_Provided records_.
++++++++++

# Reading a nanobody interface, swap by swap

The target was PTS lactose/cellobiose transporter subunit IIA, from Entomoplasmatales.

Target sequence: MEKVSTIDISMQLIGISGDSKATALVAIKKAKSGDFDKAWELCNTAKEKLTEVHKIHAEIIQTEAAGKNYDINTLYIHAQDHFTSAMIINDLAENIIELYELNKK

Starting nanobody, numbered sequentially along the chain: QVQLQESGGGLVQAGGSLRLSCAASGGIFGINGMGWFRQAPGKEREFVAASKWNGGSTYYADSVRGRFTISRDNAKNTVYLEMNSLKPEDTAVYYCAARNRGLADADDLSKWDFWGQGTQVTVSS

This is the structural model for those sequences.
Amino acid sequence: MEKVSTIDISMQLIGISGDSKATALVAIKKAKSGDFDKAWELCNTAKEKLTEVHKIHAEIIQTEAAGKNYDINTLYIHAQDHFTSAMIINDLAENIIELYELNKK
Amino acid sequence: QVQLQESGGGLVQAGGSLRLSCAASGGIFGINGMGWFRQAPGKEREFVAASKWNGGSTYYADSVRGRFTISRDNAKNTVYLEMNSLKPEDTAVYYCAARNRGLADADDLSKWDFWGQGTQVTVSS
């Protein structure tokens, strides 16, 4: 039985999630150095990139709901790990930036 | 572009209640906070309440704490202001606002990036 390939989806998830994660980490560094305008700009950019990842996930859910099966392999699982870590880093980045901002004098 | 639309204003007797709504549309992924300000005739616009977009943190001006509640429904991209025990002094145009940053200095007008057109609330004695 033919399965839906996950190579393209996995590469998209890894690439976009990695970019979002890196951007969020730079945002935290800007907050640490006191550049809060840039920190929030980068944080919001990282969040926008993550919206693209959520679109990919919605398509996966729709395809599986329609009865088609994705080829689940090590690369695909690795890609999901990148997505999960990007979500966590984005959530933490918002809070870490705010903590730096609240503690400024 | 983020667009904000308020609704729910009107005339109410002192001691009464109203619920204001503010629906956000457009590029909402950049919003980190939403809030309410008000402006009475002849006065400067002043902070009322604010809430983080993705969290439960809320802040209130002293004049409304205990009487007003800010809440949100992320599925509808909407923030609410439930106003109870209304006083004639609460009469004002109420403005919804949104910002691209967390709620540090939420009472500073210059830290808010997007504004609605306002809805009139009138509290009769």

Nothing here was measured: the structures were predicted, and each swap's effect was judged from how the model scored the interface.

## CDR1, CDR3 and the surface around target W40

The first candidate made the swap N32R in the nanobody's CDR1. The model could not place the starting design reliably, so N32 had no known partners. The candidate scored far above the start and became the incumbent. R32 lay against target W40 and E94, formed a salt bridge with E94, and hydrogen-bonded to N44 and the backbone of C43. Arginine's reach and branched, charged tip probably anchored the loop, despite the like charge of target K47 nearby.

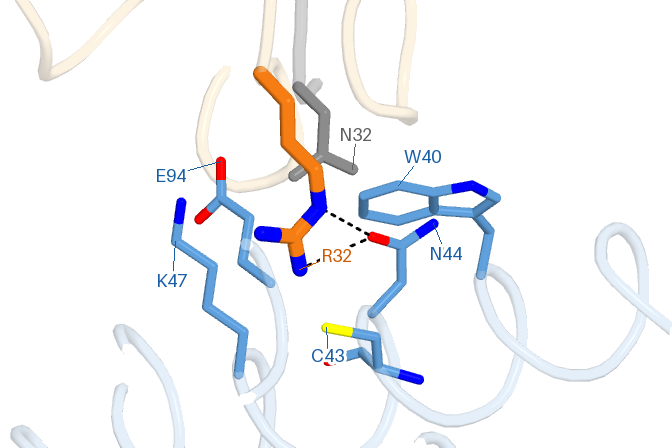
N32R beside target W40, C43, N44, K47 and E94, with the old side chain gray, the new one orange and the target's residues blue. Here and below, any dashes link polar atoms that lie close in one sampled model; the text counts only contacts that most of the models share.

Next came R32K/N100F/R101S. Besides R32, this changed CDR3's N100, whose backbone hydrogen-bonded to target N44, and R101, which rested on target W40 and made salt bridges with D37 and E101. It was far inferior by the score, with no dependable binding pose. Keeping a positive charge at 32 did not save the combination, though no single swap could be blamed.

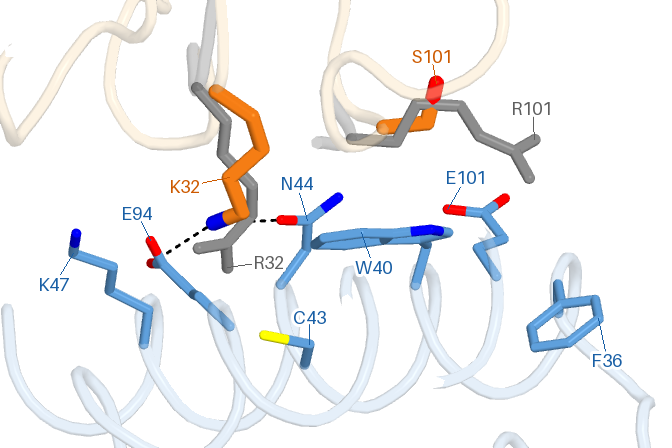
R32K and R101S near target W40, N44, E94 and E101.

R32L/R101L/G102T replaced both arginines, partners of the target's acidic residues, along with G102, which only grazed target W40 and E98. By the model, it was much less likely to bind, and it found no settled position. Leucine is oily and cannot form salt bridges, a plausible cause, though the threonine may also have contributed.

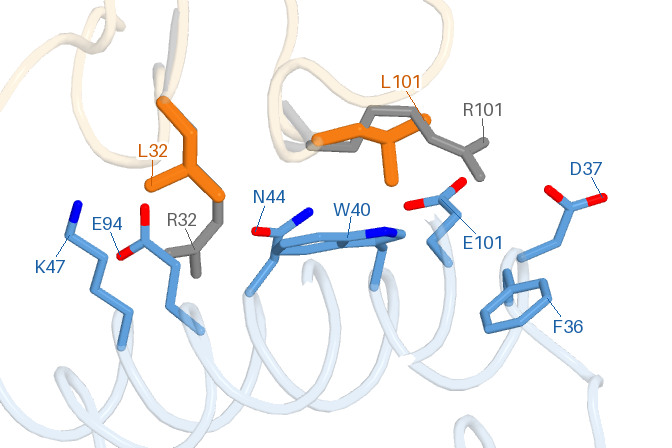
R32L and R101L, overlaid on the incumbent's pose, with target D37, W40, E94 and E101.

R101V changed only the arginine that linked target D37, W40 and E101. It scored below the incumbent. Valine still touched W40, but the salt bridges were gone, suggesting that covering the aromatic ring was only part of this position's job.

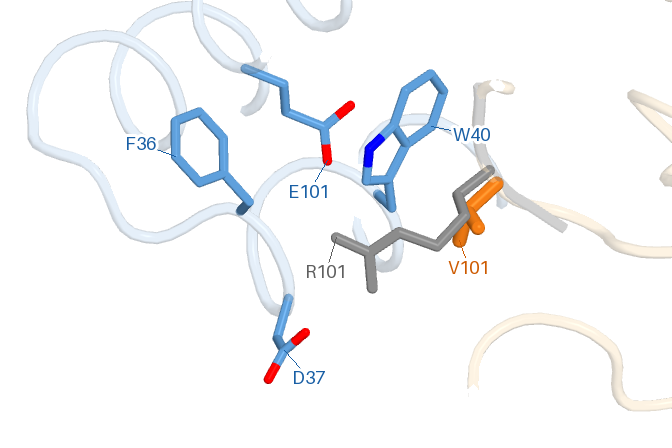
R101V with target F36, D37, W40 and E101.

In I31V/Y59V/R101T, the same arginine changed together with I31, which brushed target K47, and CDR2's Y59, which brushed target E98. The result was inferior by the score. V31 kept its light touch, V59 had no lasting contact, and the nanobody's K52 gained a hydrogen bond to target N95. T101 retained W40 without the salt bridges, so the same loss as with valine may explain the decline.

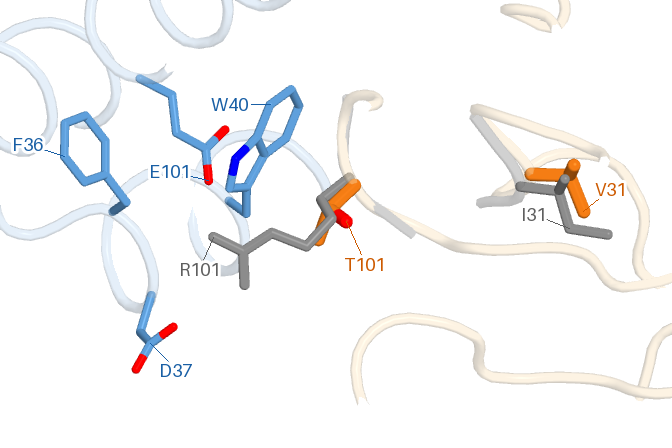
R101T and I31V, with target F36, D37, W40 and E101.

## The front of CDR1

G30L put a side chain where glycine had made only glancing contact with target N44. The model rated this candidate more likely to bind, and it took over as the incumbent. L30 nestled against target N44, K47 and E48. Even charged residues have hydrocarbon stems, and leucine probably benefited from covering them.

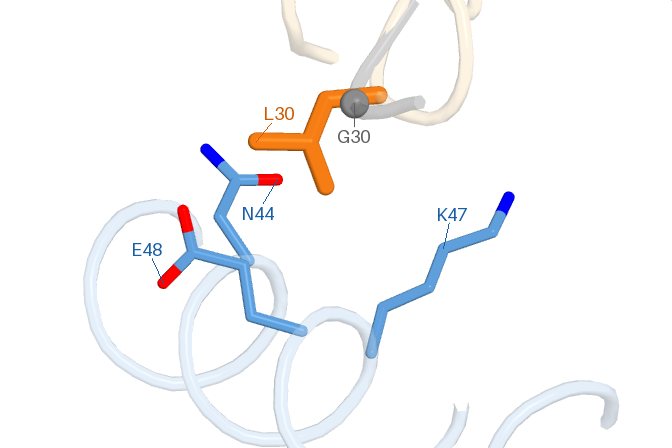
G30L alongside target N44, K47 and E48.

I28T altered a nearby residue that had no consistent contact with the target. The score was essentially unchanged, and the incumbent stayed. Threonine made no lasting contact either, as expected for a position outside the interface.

++++++++++

_Brief_.
Write the records out once more, exactly as they appear, with no pictures.

_Result of this exercise_.
# Reading a nanobody interface, swap by swap

The target was PTS lactose/cellobiose transporter subunit IIA, from Entomoplasmatales.

Target sequence: MEKVSTIDISMQLIGISGDSKATALVAIKKAKSGDFDKAWELCNTAKEKLTEVHKIHAEIIQTEAAGKNYDINTLYIHAQDHFTSAMIINDLAENIIELYELNKK

Starting nanobody, numbered sequentially along the chain: QVQLQESGGGLVQAGGSLRLSCAASGGIFGINGMGWFRQAPGKEREFVAASKWNGGSTYYADSVRGRFTISRDNAKNTVYLEMNSLKPEDTAVYYCAARNRGLADADDLSKWDFWGQGTQVTVSS

This is the structural model for those sequences.
Amino acid sequence: MEKVSTIDISMQLIGISGDSKATALVAIKKAKSGDFDKAWELCNTAKEKLTEVHKIHAEIIQTEAAGKNYDINTLYIHAQDHFTSAMIINDLAENIIELYELNKK
Amino acid sequence: QVQLQESGGGLVQAGGSLRLSCAASGGIFGINGMGWFRQAPGKEREFVAASKWNGGSTYYADSVRGRFTISRDNAKNTVYLEMNSLKPEDTAVYYCAARNRGLADADDLSKWDFWGQGTQVTVSS
């Protein structure tokens, strides 16, 4: 039985999630150095990139709901790990930036 | 572009209640906070309440704490202001606002990036 390939989806998830994660980490560094305008700009950019990842996930859910099966392999699982870590880093980045901002004098 | 639309204003007797709504549309992924300000005739616009977009943190001006509640429904991209025990002094145009940053200095007008057109609330004695 033919399965839906996950190579393209996995590469998209890894690439976009990695970019979002890196951007969020730079945002935290800007907050640490006191550049809060840039920190929030980068944080919001990282969040926008993550919206693209959520679109990919919605398509996966729709395809599986329609009865088609994705080829689940090590690369695909690795890609999901990148997505999960990007979500966590984005959530933490918002809070870490705010903590730096609240503690400024 | 983020667009904000308020609704729910009107005339109410002192001691009464109203619920204001503010629906956000457009590029909402950049919003980190939403809030309410008000402006009475002849006065400067002043902070009322604010809430983080993705969290439960809320802040209130002293004049409304205990009487007003800010809440949100992320599925509808909407923030609410439930106003109870209304006083004639609460009469004002109420403005919804949104910002691209967390709620540090939420009472500073210059830290808010997007504004609605306002809805009139009138509290009769």

Nothing here was measured: the structures were predicted, and each swap's effect was judged from how the model scored the interface.

## CDR1, CDR3 and the surface around target W40

The first candidate made the swap N32R in the nanobody's CDR1. The model could not place the starting design reliably, so N32 had no known partners. The candidate scored far above the start and became the incumbent. R32 lay against target W40 and E94, formed a salt bridge with E94, and hydrogen-bonded to N44 and the backbone of C43. Arginine's reach and branched, charged tip probably anchored the loop, despite the like charge of target K47 nearby.

N32R beside target W40, C43, N44, K47 and E94, with the old side chain gray, the new one orange and the target's residues blue. Here and below, any dashes link polar atoms that lie close in one sampled model; the text counts only contacts that most of the models share.

Next came R32K/N100F/R101S. Besides R32, this changed CDR3's N100, whose backbone hydrogen-bonded to target N44, and R101, which rested on target W40 and made salt bridges with D37 and E101. It was far inferior by the score, with no dependable binding pose. Keeping a positive charge at 32 did not save the combination, though no single swap could be blamed.

R32K and R101S near target W40, N44, E94 and E101.

R32L/R101L/G102T replaced both arginines, partners of the target's acidic residues, along with G102, which only grazed target W40 and E98. By the model, it was much less likely to bind, and it found no settled position. Leucine is oily and cannot form salt bridges, a plausible cause, though the threonine may also have contributed.

R32L and R101L, overlaid on the incumbent's pose, with target D37, W40, E94 and E101.

R101V changed only the arginine that linked target D37, W40 and E101. It scored below the incumbent. Valine still touched W40, but the salt bridges were gone, suggesting that covering the aromatic ring was only part of this position's job.

R101V with target F36, D37, W40 and E101.

In I31V/Y59V/R101T, the same arginine changed together with I31, which brushed target K47, and CDR2's Y59, which brushed target E98. The result was inferior by the score. V31 kept its light touch, V59 had no lasting contact, and the nanobody's K52 gained a hydrogen bond to target N95. T101 retained W40 without the salt bridges, so the same loss as with valine may explain the decline.

R101T and I31V, with target F36, D37, W40 and E101.

## The front of CDR1

G30L put a side chain where glycine had made only glancing contact with target N44. The model rated this candidate more likely to bind, and it took over as the incumbent. L30 nestled against target N44, K47 and E48. Even charged residues have hydrocarbon stems, and leucine probably benefited from covering them.

G30L alongside target N44, K47 and E48.

I28T altered a nearby residue that had no consistent contact with the target. The score was essentially unchanged, and the incumbent stayed. Threonine made no lasting contact either, as expected for a position outside the interface.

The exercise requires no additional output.